A 157 años de aquel congreso legislativo debe asumirse su gran trascendencia para aunar esfuerzos y presentar a la metrópoli española un compacto y firme frente de combate; admirar mucho más a cada uno de sus legisladores, por actuar en favor del bien de la nación; y evitar que por pasiones regionales y debates academicistas insustanciales se disminuya, se empequeñezca, la luz fecunda de su obra imperecedera.
EL PACTO DE GUÁIMARO
Varios factores se conjugaron para llegar al pacto revolucionario de Guáimaro. En primer lugar, la pérdida de la ciudad de Bayamo, reducida a cenizas por sus propios habitantes, antes de que fuera ocupada por la división colonialista manada por el general Blas de Villate, conde de Valmaseda.
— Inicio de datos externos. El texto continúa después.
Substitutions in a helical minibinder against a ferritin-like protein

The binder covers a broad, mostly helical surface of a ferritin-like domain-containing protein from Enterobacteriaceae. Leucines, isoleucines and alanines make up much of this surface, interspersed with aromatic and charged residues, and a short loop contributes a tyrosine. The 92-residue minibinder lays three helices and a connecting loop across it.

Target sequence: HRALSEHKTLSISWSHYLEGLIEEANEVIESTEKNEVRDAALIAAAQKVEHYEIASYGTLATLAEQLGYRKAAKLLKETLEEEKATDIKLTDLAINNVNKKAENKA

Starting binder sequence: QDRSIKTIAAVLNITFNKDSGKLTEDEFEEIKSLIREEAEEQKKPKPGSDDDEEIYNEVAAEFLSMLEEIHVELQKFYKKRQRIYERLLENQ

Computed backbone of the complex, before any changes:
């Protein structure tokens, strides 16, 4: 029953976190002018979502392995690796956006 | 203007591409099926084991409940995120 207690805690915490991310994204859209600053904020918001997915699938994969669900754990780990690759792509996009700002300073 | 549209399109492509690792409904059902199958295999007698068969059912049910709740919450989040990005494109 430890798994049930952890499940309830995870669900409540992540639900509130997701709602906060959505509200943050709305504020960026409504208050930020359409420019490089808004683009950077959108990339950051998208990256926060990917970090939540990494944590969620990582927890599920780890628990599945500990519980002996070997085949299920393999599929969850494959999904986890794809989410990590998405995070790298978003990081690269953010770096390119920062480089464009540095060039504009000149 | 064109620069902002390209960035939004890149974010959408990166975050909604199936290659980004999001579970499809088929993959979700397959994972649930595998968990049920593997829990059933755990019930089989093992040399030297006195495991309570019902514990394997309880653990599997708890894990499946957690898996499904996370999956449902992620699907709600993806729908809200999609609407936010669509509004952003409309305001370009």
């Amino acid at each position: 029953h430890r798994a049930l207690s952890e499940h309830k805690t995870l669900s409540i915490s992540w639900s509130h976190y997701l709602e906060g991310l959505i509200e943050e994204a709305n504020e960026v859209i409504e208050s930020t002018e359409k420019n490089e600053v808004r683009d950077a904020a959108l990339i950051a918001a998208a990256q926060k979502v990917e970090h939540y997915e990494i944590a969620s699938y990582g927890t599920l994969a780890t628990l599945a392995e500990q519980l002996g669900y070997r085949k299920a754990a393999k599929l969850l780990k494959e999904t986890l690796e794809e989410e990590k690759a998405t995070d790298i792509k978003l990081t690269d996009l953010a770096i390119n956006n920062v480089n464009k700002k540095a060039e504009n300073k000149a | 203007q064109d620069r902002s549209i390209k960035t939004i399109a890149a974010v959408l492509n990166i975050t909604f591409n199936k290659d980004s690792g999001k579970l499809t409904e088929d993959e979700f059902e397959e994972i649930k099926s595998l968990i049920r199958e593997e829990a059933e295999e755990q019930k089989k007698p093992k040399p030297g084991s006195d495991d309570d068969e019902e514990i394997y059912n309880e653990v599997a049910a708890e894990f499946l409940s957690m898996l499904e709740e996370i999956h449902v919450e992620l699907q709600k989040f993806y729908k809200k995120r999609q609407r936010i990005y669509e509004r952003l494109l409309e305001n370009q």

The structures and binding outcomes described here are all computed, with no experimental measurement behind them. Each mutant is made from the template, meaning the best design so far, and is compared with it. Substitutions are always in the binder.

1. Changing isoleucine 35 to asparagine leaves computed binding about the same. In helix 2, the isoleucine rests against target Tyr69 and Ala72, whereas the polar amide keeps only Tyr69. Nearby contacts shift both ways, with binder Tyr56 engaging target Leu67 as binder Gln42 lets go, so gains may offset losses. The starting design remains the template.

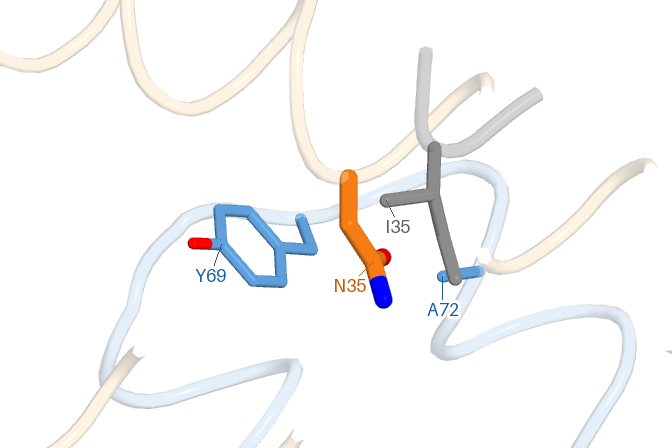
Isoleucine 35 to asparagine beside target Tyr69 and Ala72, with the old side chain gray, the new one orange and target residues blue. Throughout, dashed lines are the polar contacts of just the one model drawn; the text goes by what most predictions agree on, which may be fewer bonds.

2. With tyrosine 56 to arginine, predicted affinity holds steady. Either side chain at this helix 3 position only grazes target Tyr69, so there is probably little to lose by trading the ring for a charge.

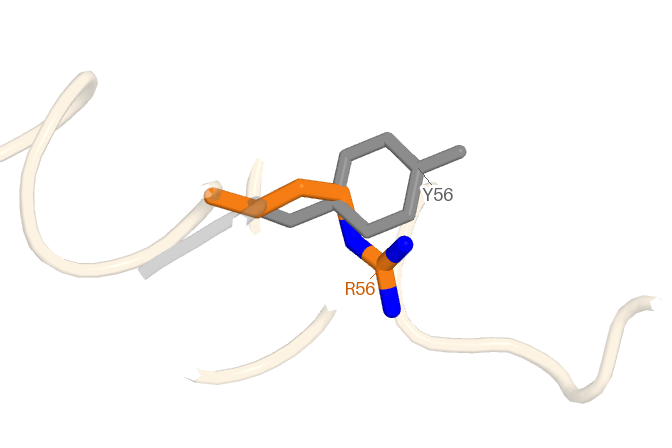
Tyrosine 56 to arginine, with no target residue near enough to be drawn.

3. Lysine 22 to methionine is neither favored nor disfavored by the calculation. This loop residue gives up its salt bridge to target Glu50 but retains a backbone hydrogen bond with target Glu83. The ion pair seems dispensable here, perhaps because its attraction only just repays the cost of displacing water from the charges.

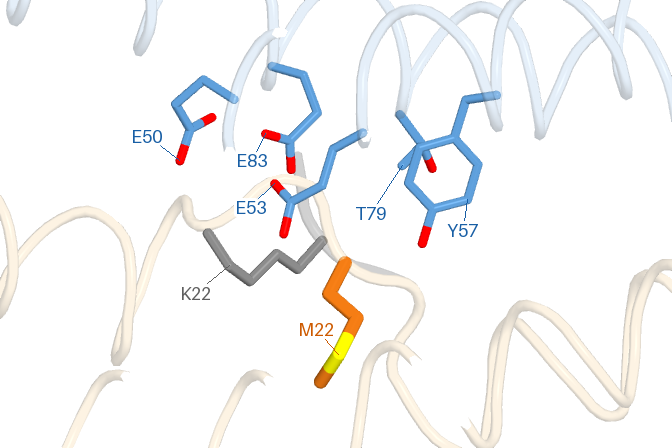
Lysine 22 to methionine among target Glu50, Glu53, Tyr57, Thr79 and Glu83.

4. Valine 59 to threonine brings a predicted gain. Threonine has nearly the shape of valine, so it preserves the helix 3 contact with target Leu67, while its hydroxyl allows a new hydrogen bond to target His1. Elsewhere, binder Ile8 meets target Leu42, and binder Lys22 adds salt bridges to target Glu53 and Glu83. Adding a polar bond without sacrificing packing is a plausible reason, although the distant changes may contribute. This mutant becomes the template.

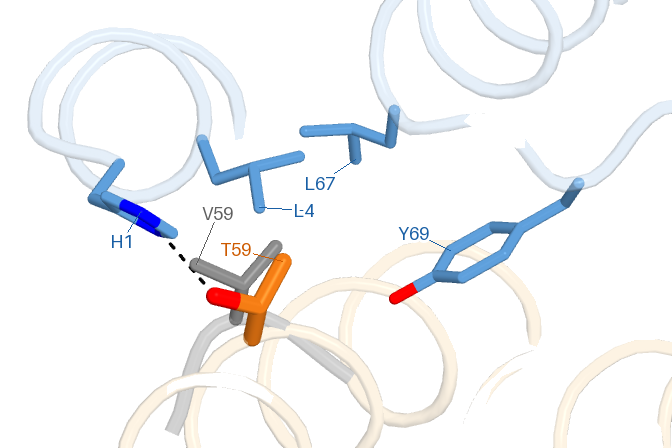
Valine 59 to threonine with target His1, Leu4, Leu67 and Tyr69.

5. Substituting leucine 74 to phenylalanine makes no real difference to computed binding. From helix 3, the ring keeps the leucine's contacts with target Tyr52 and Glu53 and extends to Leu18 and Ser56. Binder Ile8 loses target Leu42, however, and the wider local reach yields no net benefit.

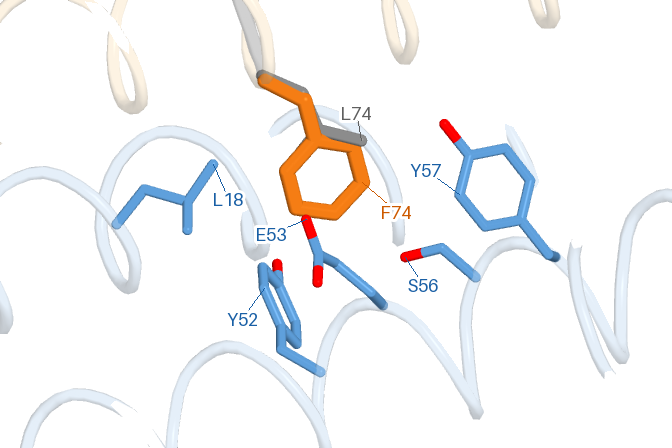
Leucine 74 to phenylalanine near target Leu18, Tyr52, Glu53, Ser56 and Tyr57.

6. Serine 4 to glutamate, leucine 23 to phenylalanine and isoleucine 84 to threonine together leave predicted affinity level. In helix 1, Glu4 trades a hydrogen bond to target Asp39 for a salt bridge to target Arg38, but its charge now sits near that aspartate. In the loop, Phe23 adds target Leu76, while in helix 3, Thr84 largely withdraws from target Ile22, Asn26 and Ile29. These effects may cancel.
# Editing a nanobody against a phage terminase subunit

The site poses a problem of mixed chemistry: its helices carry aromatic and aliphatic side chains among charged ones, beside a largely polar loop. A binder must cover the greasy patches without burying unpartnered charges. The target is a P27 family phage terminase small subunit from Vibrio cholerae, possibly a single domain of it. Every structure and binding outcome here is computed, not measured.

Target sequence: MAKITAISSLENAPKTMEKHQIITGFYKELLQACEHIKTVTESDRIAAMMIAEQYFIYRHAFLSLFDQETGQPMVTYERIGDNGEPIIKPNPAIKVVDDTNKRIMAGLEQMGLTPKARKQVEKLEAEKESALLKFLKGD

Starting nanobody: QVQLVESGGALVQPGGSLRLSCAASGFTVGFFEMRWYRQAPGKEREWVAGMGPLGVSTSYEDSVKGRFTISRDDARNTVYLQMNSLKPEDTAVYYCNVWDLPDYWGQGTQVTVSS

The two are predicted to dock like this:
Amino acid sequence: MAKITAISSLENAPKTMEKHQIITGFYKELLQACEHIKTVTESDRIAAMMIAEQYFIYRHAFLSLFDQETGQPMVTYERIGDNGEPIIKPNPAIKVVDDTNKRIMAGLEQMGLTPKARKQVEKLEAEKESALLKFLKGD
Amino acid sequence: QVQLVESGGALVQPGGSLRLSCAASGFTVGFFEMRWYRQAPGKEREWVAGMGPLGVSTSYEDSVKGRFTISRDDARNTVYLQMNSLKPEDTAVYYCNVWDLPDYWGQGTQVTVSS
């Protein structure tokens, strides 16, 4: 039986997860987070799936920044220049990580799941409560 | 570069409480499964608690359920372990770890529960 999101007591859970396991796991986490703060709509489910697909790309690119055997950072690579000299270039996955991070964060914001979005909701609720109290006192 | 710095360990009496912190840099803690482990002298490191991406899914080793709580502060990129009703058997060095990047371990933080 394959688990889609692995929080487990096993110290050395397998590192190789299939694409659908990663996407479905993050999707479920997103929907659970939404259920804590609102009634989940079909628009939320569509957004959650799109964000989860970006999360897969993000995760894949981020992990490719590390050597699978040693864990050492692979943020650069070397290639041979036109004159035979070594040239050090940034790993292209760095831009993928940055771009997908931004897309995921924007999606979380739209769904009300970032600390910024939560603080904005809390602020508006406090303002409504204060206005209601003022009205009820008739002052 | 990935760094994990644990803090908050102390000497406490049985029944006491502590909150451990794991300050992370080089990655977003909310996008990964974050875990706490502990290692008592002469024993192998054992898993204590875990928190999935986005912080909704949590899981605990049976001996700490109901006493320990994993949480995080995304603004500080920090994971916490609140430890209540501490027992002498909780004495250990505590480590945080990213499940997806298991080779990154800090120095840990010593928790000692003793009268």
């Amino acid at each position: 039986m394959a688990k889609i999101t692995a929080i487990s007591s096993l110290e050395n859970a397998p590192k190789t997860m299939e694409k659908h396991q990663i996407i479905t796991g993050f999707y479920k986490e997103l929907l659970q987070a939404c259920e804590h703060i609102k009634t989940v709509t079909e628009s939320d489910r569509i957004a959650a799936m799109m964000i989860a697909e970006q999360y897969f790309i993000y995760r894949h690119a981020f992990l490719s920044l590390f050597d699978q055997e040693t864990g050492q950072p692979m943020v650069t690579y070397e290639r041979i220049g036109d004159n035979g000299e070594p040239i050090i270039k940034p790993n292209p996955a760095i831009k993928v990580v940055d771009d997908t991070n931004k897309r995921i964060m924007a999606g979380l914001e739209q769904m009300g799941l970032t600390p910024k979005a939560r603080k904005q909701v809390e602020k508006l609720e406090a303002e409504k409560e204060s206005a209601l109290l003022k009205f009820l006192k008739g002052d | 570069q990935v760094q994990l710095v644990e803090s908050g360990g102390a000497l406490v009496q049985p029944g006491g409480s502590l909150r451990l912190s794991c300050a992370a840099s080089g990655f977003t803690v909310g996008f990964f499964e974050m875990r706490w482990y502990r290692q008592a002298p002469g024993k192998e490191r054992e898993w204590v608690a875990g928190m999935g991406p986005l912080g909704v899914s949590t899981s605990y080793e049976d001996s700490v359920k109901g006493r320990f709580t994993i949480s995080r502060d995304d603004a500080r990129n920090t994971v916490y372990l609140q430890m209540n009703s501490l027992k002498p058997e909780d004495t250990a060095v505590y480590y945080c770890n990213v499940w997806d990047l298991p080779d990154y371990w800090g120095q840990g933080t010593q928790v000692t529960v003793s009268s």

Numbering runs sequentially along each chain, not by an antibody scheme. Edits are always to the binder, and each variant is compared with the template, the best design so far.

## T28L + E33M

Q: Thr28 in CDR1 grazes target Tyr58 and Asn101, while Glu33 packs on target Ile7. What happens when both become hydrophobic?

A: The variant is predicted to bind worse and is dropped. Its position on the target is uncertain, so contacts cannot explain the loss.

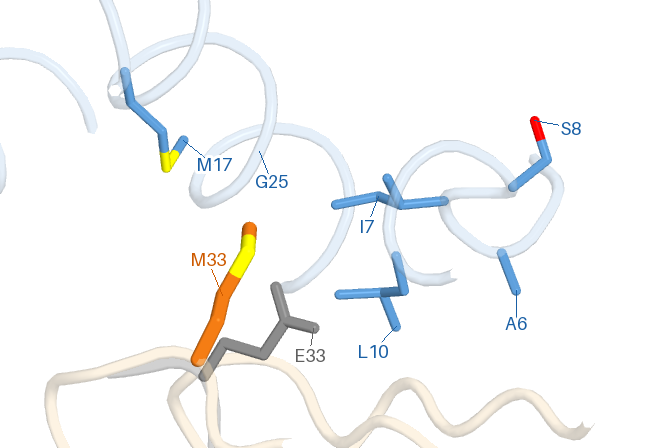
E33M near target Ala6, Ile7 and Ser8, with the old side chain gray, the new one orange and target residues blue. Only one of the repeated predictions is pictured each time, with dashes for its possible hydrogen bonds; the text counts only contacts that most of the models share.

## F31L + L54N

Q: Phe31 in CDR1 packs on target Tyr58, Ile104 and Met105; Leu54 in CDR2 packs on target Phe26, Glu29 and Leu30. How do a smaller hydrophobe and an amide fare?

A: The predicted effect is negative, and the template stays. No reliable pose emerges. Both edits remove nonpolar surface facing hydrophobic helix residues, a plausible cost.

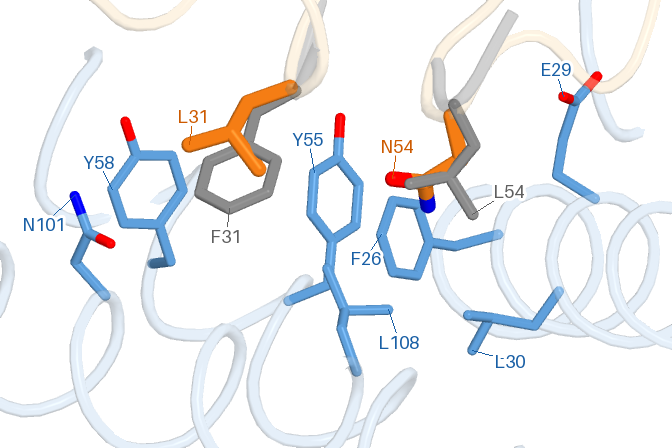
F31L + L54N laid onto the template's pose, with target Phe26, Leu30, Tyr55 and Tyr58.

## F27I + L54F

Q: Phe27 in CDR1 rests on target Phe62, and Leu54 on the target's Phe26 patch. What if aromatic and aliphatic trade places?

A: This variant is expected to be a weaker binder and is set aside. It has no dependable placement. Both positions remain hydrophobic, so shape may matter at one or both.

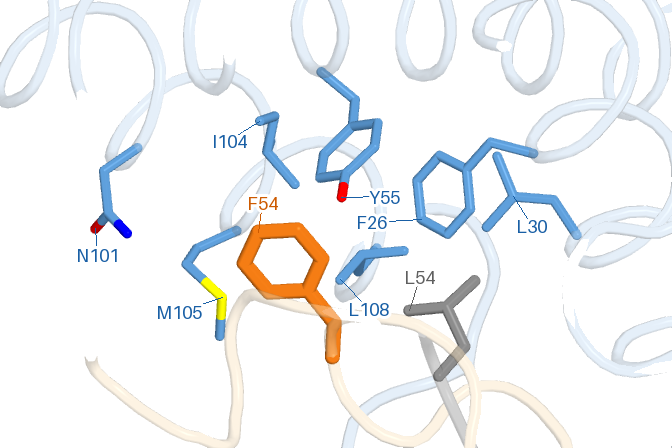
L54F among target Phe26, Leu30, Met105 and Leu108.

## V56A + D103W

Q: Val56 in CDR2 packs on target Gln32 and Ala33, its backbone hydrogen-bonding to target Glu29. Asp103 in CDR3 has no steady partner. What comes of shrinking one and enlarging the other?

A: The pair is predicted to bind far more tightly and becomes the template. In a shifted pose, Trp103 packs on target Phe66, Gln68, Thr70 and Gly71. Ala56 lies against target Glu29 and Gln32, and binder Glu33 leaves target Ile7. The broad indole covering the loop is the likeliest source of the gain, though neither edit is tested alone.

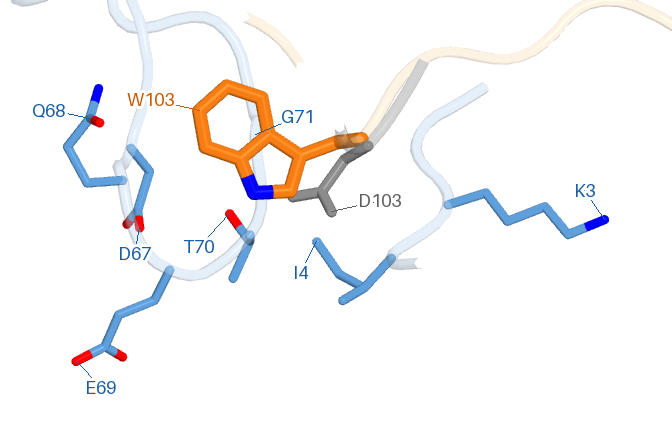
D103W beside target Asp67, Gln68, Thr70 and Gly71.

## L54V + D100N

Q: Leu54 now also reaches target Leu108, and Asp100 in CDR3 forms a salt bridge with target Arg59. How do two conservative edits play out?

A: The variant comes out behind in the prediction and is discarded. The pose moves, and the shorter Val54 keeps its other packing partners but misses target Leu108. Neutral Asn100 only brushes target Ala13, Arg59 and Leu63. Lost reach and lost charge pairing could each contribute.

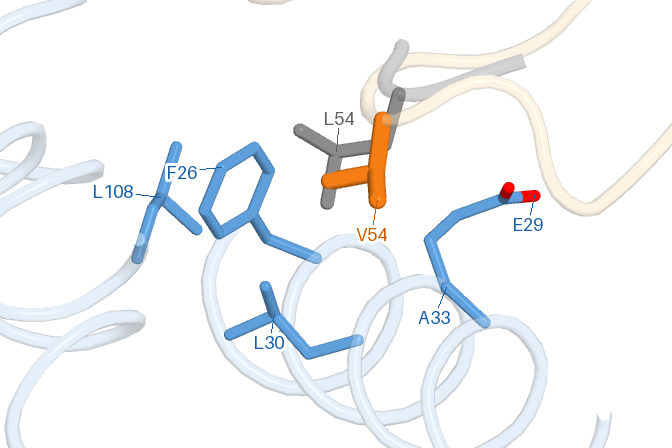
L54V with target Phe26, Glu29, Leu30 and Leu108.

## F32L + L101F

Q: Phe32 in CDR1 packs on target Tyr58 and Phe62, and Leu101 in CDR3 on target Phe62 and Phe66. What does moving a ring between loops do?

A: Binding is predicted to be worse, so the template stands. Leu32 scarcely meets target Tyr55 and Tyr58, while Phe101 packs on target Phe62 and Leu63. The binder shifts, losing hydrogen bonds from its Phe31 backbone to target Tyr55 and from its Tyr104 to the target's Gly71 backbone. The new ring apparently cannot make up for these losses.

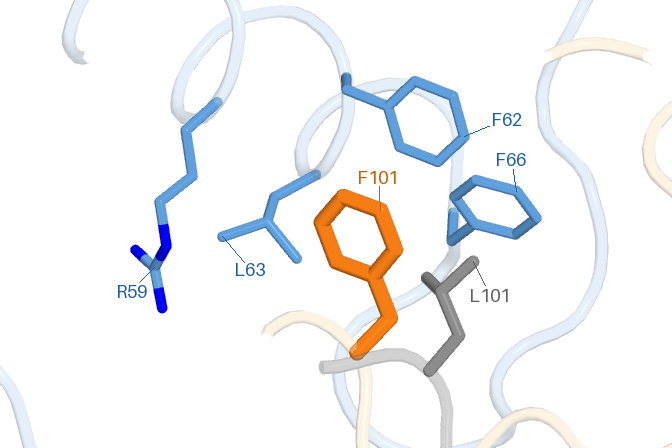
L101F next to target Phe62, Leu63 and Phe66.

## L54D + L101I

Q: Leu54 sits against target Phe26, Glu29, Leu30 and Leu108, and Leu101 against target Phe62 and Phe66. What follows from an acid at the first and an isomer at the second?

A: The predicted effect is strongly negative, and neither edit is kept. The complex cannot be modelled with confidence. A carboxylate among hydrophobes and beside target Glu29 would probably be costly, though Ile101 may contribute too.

Hasta ese momento Bayamo había sido la capital de la Revolución.
En segundo lugar, cayeron también en manos de la reacción española las villas y poblados dominados en los durante los primeros meses de la contienda como Guisa, Jiguaní, Santa Rita, Baire y Cauto Embarcadero.
En tercer lugar, los patriotas villareños fueron forzados a abandonar su territorio hacia Camagüey y Oriente, llevando en sus astas la bandera izada por Carlos Manuel de Céspedes en su ingenio La Demajagua.
Y, en cuarto lugar, los patricios camagüeyanos, aunque con un gobierno y la bandera tricolor de Narciso López, comprendían lo peligroso de su posición si la revolución languidecía en Oriente y Las Villas.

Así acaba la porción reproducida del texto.